#### INPUT:
· · · · · · ·

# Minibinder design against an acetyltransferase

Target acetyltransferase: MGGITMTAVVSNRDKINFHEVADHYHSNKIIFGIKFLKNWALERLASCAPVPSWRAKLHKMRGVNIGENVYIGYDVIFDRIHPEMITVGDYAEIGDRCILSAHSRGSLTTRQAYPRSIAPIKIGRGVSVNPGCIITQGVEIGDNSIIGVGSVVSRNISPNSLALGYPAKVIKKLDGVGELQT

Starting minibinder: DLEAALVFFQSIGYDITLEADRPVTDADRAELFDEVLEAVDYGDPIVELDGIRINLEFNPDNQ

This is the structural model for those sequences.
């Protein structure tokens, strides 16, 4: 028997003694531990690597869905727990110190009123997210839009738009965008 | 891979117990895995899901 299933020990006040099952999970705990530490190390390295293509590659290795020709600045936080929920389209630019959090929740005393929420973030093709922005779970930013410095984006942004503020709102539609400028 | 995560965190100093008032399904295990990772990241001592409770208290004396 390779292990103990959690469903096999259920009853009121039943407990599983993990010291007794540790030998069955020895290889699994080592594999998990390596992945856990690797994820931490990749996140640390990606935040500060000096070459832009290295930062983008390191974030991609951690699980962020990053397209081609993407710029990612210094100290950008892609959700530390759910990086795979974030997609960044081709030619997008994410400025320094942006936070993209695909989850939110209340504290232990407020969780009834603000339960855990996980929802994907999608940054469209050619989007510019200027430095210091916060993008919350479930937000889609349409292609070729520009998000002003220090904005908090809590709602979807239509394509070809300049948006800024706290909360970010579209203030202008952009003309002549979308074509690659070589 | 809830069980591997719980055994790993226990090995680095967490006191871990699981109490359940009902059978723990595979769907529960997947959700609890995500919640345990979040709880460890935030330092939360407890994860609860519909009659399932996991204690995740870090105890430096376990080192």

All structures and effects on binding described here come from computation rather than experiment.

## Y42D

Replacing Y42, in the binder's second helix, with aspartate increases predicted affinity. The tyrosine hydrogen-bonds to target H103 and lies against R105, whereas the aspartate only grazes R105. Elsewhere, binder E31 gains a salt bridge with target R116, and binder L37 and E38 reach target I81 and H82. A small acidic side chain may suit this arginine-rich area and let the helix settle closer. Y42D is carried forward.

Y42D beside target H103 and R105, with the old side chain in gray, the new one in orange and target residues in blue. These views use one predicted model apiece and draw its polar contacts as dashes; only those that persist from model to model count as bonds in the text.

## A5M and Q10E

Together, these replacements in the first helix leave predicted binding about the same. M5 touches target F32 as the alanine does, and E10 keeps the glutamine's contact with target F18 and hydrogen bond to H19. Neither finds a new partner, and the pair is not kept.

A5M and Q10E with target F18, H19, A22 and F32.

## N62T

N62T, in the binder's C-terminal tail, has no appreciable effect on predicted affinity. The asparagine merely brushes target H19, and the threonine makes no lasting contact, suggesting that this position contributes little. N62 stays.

· · · · · · ·

#### INSTRUCTIONS TO FOLLOW:
From the top of the material above, print every line exactly, ending with the line that holds "This is the".

#### OUTPUT OF THE TASK:
# Minibinder design against an acetyltransferase

Target acetyltransferase: MGGITMTAVVSNRDKINFHEVADHYHSNKIIFGIKFLKNWALERLASCAPVPSWRAKLHKMRGVNIGENVYIGYDVIFDRIHPEMITVGDYAEIGDRCILSAHSRGSLTTRQAYPRSIAPIKIGRGVSVNPGCIITQGVEIGDNSIIGVGSVVSRNISPNSLALGYPAKVIKKLDGVGELQT

Starting minibinder: DLEAALVFFQSIGYDITLEADRPVTDADRAELFDEVLEAVDYGDPIVELDGIRINLEFNPDNQ

This is the structural model for those sequences.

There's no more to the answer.